Ma dal 25 ottobre le attenzioni che si punteranno sui nostri ospedali sono molti di più. In quella data cadranno infatti le frontiere “sanitarie” e i cittadini dell’Ue potranno farsi visitare, curare e operare ovunque sul territorio europeo: un italiano avrà la possibilità di sottoporsi ad una operazione o ad una visita a Monaco, Londra o Stoccolma. E altrettanto potrà fare uno straniero. 600 milioni di cittadini, 2 milioni di medici e 20 milioni di infermieri che potranno liberamente muoversi da un Paese all’altro utilizzando le stesse procedure amministrative, le stesse tariffe e un universale riconoscimento delle prescrizioni mediche. Il trattato di Schengen della salute non è cosa di poco conto e permetterà, in soldoni, alle aree più virtuose di fare cassa.

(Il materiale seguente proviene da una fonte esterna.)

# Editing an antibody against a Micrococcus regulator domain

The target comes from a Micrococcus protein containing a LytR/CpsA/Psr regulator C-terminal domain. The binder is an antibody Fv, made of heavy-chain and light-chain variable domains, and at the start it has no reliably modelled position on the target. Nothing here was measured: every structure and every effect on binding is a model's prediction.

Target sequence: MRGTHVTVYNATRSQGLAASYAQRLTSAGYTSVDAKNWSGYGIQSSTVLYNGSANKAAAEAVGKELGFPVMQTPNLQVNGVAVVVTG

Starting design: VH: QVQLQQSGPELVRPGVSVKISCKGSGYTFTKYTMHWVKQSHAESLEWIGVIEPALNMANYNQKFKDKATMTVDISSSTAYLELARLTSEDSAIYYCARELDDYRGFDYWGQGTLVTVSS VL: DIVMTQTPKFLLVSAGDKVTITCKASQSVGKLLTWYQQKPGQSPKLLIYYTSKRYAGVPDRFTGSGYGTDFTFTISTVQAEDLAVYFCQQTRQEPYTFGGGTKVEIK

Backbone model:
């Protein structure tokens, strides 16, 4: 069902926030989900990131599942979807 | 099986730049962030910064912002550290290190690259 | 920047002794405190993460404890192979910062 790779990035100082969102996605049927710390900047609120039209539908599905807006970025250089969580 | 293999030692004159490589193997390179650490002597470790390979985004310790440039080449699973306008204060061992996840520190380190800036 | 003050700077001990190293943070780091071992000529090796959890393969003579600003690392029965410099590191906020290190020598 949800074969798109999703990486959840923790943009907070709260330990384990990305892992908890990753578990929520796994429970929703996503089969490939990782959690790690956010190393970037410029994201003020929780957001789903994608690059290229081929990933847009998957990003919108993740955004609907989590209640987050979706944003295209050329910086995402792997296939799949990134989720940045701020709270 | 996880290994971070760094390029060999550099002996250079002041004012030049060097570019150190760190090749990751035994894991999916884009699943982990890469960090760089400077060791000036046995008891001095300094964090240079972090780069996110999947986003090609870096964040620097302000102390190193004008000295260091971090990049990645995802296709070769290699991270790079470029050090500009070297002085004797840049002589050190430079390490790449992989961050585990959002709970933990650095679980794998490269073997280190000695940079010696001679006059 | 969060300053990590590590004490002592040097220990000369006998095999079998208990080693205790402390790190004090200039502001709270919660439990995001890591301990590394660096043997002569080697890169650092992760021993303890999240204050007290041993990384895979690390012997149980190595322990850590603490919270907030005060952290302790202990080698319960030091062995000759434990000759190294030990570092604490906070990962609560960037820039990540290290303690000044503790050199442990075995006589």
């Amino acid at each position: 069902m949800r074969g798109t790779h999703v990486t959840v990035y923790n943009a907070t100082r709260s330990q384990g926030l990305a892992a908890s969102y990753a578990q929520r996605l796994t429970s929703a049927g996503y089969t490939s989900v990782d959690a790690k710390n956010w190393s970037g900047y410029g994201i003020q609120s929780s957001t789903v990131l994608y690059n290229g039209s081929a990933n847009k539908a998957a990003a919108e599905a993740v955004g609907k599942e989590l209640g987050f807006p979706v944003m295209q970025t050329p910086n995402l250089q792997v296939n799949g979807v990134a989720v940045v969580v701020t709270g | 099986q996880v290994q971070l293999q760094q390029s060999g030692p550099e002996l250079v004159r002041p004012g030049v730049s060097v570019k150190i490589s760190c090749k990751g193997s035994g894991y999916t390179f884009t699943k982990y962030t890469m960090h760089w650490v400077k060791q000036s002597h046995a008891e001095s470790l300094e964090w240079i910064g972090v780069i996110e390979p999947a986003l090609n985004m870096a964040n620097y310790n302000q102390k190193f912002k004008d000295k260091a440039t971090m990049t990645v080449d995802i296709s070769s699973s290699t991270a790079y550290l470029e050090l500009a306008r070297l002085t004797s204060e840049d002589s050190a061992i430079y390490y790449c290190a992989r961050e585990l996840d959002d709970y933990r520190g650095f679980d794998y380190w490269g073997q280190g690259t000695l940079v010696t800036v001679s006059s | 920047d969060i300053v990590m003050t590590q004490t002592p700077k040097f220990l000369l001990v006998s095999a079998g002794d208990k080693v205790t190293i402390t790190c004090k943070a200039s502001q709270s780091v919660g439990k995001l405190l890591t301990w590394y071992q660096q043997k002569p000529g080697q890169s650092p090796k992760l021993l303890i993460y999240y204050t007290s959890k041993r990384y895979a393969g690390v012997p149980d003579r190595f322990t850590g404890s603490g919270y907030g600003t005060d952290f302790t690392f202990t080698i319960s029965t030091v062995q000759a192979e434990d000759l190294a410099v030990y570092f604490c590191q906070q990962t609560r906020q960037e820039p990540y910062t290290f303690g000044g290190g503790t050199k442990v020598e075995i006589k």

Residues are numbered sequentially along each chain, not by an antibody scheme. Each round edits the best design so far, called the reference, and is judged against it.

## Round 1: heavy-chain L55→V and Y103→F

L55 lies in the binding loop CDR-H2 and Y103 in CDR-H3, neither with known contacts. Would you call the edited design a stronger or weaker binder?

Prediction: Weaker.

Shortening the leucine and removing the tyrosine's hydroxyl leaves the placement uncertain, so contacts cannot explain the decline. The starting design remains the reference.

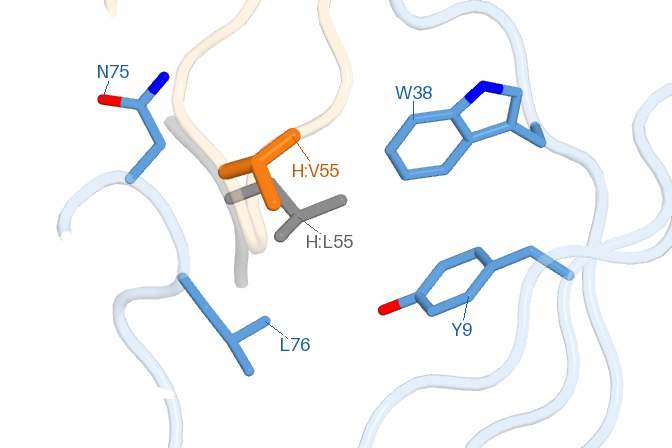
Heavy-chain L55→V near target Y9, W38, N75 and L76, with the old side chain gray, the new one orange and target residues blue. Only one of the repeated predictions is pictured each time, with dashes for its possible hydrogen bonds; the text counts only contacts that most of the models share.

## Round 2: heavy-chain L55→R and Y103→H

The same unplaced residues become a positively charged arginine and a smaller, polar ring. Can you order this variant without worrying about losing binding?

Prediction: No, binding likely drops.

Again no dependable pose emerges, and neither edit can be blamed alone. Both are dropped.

Il Veneto comincia a fregarsi le mani. Ci sono nazioni, come il Regno Unito ad esempio, dove già da tempo le assicurazioni guardano con interesse la sanità veneta: efficiente, veloce e meno costosa. E anche se mancano ancora un paio di mesi cominciano a comparire i primi pacchetti: viaggio, soggiorno e intervento. Pagamento sull’unghia. In base alla direttiva, il paziente deve pagare le cure che riceve in un altro Stato: poi, quando torna nel proprio Paese, sarà rimborsato dal suo sistema sanitario.

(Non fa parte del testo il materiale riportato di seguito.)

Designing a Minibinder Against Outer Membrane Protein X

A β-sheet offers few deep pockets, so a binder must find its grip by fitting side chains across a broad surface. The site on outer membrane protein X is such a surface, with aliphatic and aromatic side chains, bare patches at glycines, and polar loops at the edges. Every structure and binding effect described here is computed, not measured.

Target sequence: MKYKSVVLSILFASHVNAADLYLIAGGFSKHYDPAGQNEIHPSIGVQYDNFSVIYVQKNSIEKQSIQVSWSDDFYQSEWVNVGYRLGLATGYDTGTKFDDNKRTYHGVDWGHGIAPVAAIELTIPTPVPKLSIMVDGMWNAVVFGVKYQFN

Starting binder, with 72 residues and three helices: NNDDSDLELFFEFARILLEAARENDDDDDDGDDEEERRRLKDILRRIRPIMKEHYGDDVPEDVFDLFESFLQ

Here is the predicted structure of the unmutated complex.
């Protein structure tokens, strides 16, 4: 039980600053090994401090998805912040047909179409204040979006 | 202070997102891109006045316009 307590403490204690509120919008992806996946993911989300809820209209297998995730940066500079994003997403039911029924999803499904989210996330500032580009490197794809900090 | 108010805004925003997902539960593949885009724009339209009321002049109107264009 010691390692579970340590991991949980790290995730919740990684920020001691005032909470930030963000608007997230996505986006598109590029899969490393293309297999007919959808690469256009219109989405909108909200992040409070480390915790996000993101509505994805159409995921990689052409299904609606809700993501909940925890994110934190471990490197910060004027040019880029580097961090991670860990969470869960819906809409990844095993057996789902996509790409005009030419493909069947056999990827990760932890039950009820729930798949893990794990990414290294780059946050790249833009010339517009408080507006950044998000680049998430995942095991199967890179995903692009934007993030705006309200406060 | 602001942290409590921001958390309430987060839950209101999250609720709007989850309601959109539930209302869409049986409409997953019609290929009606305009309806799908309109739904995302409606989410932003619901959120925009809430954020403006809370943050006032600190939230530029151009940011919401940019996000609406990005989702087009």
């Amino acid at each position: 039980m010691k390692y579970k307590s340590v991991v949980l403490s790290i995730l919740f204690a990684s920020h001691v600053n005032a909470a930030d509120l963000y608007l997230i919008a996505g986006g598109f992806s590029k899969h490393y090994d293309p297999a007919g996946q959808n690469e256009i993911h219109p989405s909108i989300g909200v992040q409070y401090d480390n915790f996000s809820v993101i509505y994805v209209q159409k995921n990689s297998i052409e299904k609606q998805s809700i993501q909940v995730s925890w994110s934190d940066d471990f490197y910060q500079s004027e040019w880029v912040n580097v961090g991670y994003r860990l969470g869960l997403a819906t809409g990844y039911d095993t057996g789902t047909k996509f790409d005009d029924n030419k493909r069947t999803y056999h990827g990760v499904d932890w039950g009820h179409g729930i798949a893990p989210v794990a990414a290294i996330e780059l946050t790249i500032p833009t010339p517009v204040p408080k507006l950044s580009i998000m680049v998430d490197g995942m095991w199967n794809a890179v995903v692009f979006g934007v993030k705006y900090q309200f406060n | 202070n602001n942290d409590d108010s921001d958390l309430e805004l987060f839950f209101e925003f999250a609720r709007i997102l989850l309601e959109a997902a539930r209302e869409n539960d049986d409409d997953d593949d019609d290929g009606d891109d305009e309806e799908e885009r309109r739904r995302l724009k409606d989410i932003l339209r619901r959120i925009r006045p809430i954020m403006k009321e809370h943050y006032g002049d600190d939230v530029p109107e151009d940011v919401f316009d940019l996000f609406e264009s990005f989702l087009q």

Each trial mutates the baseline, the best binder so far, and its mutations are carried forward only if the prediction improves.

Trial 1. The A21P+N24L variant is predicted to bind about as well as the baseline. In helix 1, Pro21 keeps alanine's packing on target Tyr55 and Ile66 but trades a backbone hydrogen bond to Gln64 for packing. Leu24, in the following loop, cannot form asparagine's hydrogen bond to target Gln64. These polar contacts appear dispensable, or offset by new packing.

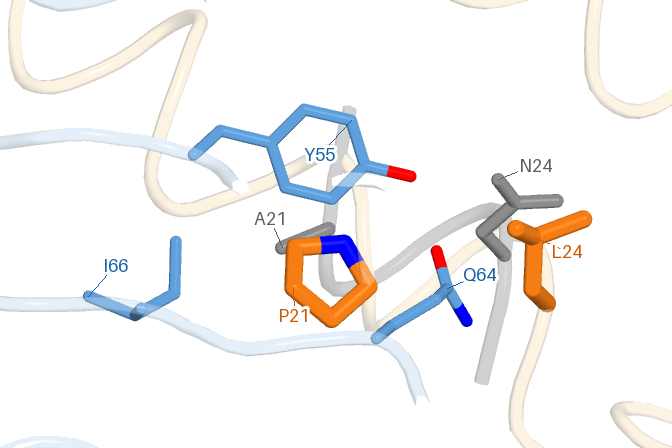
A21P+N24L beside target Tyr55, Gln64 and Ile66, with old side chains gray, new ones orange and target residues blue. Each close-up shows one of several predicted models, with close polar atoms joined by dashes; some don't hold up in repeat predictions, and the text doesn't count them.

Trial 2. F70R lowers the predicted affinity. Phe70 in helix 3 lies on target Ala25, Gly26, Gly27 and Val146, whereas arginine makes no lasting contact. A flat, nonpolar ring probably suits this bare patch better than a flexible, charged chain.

Se a questo si aggiunge che il ministero intende dare vita ai “Contact point” regionali per smistare le domande in entrata e in uscita e che sul portare del dicastero compariranno, ad uso degli stranieri, tutti i punti d’eccellenza, è facile intuire come il sistema diventerà davvero appetibile. Nel 2010 l’Italia, per mandare i pazienti fuori dei nostri confini, ha sborsato circa 170 milioni di euro, mentre dall’estero ne ha incamerati circa la metà. Un rapporto rovesciato invece per il Veneto (e per le regioni frontaliere) dove sono stati di più i soldi “guadagnati” che quelli spesi. Anche se purtroppo l’introito è stato sulla carta, visto che in assenza fino ad oggi di una normativa precisa, molte nazioni al momento di pagare hanno fatto orecchie da mercante. I pazienti “foresti” costano al Veneto ogni anno circa 300 milioni, di media in un anno sono circa 70mila le persone che arrivano da altre regioni o da altre nazioni, per un totale di 4milioni di prestazioni l’anno. Neurochirurgia, cardiologia e neurologia le specialità più richieste. Ma anche le chirurgie.

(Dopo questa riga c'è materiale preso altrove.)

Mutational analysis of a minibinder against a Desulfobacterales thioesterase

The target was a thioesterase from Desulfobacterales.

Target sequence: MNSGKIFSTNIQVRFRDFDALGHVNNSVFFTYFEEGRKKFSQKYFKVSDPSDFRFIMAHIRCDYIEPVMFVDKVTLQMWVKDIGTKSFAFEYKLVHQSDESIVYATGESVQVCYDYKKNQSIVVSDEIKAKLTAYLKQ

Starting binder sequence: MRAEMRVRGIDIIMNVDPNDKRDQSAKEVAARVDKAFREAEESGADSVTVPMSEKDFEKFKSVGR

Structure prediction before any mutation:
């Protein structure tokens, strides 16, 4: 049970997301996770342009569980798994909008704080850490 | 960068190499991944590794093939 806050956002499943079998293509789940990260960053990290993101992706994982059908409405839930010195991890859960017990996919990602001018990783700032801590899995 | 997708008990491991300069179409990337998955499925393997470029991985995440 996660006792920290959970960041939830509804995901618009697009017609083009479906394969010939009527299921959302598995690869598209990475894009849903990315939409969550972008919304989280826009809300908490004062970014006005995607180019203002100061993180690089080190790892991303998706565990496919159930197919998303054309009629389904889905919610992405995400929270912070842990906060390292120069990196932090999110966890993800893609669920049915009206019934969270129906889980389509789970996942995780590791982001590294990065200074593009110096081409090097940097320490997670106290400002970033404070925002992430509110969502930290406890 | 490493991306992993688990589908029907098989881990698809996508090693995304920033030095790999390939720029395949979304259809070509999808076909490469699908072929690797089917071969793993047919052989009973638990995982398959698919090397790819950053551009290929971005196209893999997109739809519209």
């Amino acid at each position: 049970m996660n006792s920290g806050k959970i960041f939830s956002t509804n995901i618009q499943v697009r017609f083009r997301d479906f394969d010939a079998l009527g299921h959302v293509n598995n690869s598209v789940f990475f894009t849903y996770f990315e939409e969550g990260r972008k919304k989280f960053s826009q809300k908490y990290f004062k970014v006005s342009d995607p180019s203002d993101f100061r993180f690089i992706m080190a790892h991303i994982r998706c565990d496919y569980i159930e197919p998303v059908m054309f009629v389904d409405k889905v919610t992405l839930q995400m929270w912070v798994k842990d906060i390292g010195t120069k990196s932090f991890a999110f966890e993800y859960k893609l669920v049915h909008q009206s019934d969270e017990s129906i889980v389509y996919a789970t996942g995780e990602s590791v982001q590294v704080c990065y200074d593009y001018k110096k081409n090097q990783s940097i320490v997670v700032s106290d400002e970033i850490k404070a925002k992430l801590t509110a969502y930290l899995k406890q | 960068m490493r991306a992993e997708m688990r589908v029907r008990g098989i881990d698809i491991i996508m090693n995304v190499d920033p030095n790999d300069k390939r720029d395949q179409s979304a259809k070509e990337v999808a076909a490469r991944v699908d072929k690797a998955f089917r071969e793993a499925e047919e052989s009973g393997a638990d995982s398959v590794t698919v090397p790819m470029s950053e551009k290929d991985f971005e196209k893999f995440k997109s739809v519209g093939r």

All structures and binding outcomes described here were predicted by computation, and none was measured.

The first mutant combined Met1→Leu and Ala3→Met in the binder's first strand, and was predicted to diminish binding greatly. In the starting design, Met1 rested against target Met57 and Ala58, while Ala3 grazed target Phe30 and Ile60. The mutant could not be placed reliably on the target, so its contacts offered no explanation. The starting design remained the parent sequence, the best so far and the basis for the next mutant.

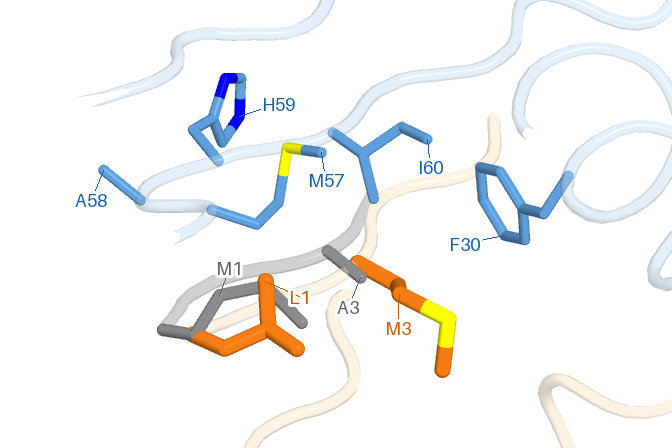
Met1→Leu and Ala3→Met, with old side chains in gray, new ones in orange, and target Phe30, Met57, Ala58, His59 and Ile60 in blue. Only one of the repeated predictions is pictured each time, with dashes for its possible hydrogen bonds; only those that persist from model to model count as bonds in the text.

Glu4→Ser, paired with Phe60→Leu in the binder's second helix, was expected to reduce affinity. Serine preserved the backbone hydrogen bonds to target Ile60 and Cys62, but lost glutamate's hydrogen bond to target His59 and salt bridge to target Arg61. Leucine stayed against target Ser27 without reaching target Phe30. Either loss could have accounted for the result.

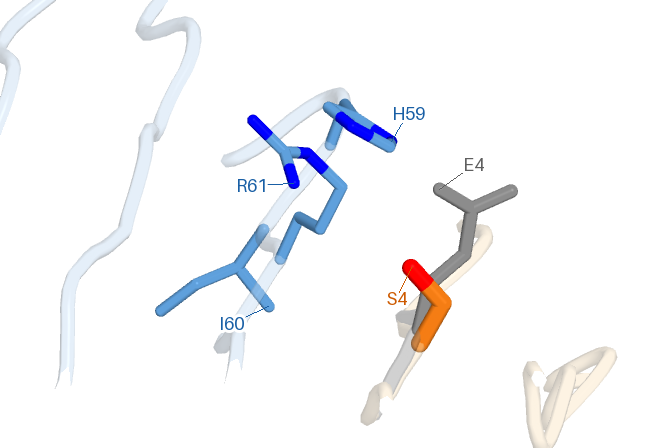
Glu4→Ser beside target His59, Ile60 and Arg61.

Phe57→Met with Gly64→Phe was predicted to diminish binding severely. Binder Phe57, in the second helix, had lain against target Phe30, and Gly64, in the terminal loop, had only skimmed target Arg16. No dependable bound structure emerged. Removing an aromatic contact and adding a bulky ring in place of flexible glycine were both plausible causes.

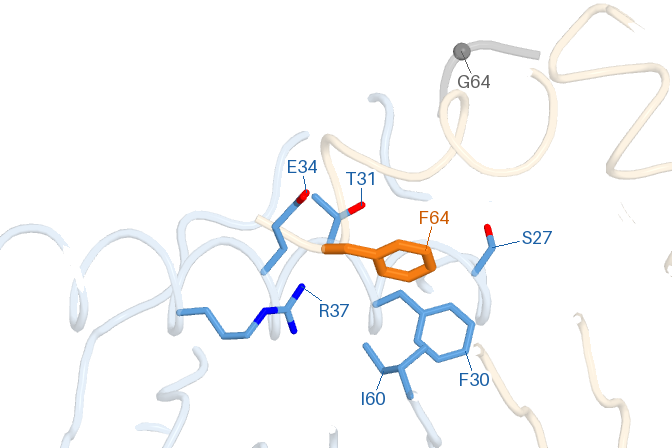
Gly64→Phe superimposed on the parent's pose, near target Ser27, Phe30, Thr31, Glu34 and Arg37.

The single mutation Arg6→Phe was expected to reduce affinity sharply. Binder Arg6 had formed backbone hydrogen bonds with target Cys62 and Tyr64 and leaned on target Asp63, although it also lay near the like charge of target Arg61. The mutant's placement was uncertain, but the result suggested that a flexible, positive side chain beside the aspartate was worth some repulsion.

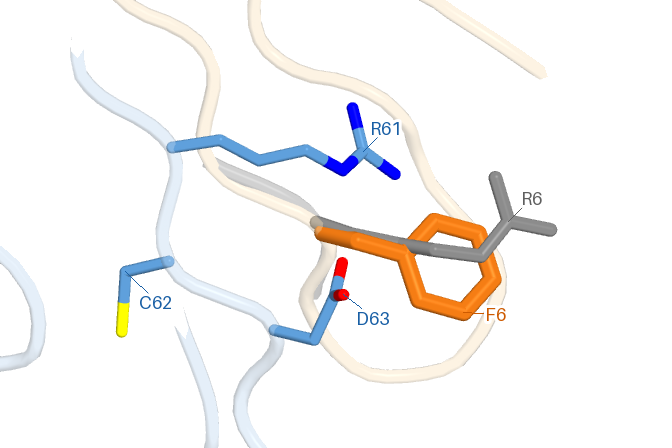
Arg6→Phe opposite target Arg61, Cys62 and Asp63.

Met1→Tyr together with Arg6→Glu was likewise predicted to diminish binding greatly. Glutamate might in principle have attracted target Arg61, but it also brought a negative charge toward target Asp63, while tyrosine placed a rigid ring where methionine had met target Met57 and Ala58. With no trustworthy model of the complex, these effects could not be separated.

Ed è questo il motivo per cui la sanità veneta vuol trovarsi all’appuntamento preparata: strutture efficienti (da qui l’investimento in tecnologia che il presidente Luca Zaia ha in cantiere), razionalizzazione dell’esistente. «Noi terremo conto dell’apertura delle frontiere anche nelle schede ora in discussione – sottolinea Leonardo Padrin, presidente della V. Commissione regionale Sanità Mi aspetto che il libero mercato faccia una selezione sia nel pubblico sia nel privato. Ci sono interessi attorno agli ospedali, ma la sanità deve avere come unico riferimento la qualità del servizio che propone.
Metteremo delle regole per cui chi non è in grado di erogare servizi di qualità non potrà togliere risorse a chi invece lavora bene e potrebbe diventare un volano. Chi non lavora bene sarà fuori dal giro».